On peut aussi soutenir une vérité inconnue et déstabilisante, mais la question demeure : mais vous, comment la connaissez-vous, à quelles sources spéciales puisez-vous, inaccessibles aux autres, et pourquoi êtes-vous les seuls à savoir vous et vos proches, qui n’avez pas de rôles stratégiques et de fonctions spéciales dans le Renseignement, dans les Arcanes Imperii, dans les salles de contrôle? Habituellement, le théorème se fonde sur des sources de seconde main et de troisième ordre, souvent puisées au cloaque du web, ou tirées d’une nouvelle apparemment inoffensive, et elles sont ensuite assemblées dans les passages suivants en utilisant la propriété transitive, les liens présumés et en reliant le « faux » hasard des événements qui par contre selon vous, se produisent « pas par hasard ».

Les complotistes ont mauvaise réputation aux yeux de l’establishment. Et ils sont généralement considérés comme une dérivation moderne d’une mentalité conspirative de type réactionnaire, voire fasciste et nazie. La référence classique est à la conspiration démo-pluto-judéo-maçonnique, aux faux Protocoles des sages de Sion.
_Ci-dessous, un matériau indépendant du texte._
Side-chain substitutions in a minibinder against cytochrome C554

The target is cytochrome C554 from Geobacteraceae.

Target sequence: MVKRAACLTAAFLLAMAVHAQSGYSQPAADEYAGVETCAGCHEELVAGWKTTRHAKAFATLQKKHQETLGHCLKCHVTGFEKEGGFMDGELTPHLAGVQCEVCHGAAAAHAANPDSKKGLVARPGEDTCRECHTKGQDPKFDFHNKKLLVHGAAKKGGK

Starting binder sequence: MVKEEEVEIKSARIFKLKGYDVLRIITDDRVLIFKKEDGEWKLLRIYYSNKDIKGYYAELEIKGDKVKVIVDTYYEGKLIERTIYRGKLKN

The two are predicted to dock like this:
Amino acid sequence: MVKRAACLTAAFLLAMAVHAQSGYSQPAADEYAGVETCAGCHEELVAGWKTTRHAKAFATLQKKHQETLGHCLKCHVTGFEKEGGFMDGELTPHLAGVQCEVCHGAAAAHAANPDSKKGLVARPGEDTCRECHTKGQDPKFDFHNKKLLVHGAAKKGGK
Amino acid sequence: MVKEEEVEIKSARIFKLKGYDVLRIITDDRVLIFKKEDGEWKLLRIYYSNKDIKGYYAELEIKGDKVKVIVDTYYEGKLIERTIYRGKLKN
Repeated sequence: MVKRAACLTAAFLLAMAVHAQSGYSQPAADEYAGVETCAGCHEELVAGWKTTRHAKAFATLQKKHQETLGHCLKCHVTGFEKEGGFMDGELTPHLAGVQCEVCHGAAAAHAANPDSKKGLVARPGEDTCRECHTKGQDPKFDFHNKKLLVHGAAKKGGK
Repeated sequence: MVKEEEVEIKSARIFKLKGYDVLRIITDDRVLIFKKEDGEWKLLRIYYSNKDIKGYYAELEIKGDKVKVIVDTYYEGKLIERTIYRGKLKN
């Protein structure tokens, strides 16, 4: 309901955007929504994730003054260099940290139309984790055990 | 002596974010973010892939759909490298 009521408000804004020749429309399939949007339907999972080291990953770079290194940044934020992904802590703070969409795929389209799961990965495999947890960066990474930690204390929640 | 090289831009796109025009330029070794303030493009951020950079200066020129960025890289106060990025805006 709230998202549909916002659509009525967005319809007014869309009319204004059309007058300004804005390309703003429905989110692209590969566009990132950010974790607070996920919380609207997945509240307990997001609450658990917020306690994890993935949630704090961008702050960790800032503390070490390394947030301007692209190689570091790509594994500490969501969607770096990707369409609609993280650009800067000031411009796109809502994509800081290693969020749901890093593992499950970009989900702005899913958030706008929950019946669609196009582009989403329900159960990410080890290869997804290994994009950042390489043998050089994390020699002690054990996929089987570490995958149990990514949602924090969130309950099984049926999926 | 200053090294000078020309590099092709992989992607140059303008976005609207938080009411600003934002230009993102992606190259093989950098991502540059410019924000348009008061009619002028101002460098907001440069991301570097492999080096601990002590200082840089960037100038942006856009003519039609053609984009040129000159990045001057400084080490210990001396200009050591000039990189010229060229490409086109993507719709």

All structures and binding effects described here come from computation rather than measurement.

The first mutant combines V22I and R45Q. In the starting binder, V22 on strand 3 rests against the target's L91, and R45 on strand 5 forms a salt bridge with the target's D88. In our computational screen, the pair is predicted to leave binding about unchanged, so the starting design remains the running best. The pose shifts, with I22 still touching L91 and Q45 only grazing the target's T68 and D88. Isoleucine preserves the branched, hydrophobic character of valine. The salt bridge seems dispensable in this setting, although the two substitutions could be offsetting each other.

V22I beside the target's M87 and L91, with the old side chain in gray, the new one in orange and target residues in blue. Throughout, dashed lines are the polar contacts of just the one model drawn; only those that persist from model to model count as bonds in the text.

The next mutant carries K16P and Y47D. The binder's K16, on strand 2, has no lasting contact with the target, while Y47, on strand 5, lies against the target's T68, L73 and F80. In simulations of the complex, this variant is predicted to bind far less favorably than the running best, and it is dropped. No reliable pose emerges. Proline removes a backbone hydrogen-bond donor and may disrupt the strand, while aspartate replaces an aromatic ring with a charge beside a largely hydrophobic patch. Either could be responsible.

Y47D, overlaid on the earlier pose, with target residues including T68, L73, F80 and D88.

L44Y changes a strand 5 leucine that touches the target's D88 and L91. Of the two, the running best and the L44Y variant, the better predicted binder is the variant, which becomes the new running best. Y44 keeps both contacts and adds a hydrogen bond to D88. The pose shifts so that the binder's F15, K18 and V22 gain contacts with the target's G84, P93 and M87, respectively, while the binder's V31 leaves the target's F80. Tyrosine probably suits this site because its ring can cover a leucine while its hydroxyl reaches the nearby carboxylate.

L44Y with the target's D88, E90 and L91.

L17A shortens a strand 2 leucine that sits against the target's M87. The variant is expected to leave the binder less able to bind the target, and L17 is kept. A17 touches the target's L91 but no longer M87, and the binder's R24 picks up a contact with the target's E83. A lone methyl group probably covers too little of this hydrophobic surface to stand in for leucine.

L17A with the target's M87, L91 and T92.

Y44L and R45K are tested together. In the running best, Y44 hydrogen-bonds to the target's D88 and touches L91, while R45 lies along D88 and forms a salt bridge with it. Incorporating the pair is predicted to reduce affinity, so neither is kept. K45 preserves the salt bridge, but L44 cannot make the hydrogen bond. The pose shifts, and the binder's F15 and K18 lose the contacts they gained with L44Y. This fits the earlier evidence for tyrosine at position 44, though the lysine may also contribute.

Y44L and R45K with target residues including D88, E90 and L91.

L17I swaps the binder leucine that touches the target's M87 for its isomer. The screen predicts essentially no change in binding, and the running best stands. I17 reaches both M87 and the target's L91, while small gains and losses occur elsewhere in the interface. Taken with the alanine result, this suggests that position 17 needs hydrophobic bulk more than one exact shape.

Mais le complotisme était florissant aussi dans les régimes communistes et dans les partis communistes ou d’extrême gauche, même si elle était instrumentale, si elle servait à justifier les répressions et à diaboliser les ennemis. Pensons au leitmotiv des forces obscures de réaction toujours tapies, aux desseins occultes contre-révolutionnaires ou, plus récemment, aux complots noirs qui expliquaient chaque crime et qui sont encore agités quand on veut monter une mobilisation. Je me souviens que lorsque j’étais enfant, dans les Pouilles, nous captions Radio Tirana et c’était un cours quotidien de conspiration occidentale, impérialiste et capitaliste aux dépens de l’Albanie, de la Chine et du communisme…
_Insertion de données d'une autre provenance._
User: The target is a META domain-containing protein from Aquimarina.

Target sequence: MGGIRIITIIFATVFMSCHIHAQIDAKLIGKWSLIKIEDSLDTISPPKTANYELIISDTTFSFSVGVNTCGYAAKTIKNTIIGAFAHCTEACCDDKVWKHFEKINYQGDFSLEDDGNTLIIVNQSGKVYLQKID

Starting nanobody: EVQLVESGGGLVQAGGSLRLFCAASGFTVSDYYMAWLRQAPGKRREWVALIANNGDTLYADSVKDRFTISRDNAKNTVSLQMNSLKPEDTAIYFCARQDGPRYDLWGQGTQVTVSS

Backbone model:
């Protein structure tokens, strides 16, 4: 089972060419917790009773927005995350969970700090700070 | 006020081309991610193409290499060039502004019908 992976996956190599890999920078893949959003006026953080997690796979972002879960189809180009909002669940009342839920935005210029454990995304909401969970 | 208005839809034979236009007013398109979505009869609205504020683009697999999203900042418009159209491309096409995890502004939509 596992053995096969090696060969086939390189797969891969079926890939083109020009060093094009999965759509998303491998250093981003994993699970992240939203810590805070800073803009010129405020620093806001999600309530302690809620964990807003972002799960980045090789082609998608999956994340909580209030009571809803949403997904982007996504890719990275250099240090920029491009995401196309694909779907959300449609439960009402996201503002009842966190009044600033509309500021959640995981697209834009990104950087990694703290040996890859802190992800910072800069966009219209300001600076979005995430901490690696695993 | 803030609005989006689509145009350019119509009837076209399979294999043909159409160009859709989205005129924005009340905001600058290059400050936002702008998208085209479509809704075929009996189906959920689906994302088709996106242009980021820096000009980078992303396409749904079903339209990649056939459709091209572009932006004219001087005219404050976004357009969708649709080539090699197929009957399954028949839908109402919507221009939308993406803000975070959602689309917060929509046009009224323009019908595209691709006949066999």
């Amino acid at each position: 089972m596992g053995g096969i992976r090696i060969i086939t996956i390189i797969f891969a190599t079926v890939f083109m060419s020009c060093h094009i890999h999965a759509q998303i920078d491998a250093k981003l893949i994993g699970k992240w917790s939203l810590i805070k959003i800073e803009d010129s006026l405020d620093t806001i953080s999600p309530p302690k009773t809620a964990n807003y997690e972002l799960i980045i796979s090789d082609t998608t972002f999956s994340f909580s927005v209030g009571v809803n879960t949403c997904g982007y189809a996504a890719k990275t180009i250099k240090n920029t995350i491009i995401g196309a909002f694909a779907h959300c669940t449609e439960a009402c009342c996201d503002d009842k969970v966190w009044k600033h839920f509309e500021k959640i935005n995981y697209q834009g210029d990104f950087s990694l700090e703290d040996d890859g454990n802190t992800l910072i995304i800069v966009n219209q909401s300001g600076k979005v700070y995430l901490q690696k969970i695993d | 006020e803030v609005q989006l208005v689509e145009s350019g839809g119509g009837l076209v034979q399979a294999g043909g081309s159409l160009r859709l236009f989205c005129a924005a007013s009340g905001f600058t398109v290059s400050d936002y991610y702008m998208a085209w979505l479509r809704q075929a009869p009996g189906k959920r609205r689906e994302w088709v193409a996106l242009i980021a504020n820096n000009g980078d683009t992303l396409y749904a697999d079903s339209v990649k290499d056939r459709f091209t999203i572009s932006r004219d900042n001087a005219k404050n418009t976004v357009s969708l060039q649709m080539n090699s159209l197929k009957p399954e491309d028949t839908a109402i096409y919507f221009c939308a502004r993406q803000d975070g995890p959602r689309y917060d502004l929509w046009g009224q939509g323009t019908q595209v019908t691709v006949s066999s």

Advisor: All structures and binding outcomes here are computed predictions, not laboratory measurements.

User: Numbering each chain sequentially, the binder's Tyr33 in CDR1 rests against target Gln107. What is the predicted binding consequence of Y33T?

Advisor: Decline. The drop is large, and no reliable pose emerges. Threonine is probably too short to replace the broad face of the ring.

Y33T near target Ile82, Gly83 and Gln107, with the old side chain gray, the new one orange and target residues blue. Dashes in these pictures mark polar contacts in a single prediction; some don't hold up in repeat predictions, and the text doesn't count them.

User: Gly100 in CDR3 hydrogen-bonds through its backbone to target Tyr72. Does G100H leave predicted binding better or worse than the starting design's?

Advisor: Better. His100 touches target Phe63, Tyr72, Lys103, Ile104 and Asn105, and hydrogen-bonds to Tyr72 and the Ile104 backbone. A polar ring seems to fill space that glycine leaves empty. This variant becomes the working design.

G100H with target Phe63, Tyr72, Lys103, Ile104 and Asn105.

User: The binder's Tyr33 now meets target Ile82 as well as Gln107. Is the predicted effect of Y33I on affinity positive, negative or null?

Mais le père de tous les complots reste Satan. Tout comme les catégories politiques ont une matrice théologique, le complot a une matrice religieuse. La diabolisation de l’ennemi est l’un de ses héritages vivants. Aujourd’hui encore, certains attribuent le mal actuel au Prince des Ténèbres ; ou inversement, ils attribuent un malheur à la punition divine pour notre comportement dissolu.

Le père Livio, directeur de Radio Maria, a été vitupéré par tous pour avoir dénoncé la main de Satan dans le monde d’aujourd’hui ; mais il a dit ce que presque toutes les religions ont soutenu pendant des milliers d’années, en appliquant une conviction à laquelle beaucoup croyaient jusqu’à récemment, également admise dans le catéchisme et la doctrine chrétienne. La main gauche du diable ou la colère divine derrière les catastrophes. Le châtiment de l’anti-Providence est l’inverse de l’invocation à Dieu pour nous aider, ou de la prière pour que la Providence intervienne, que les saints ou les dieux nous protègent du mal et du malheur. Si nous croyons au dessein divin et au Bien métaphysique, il est cohérent de croire également au dessein diabolique et au mal métaphysique.

Bref, le complot vient de loin. A travers mondes, cultures, visions, religions, idéologies. Et il conserve souvent un noyau originel de vérité. Mais c’est un pressentiment, une intuition, ce n’est pas une vérité établie et prouvée. Passez-le au tamis de la rigueur de la raison et du sens de la réalité.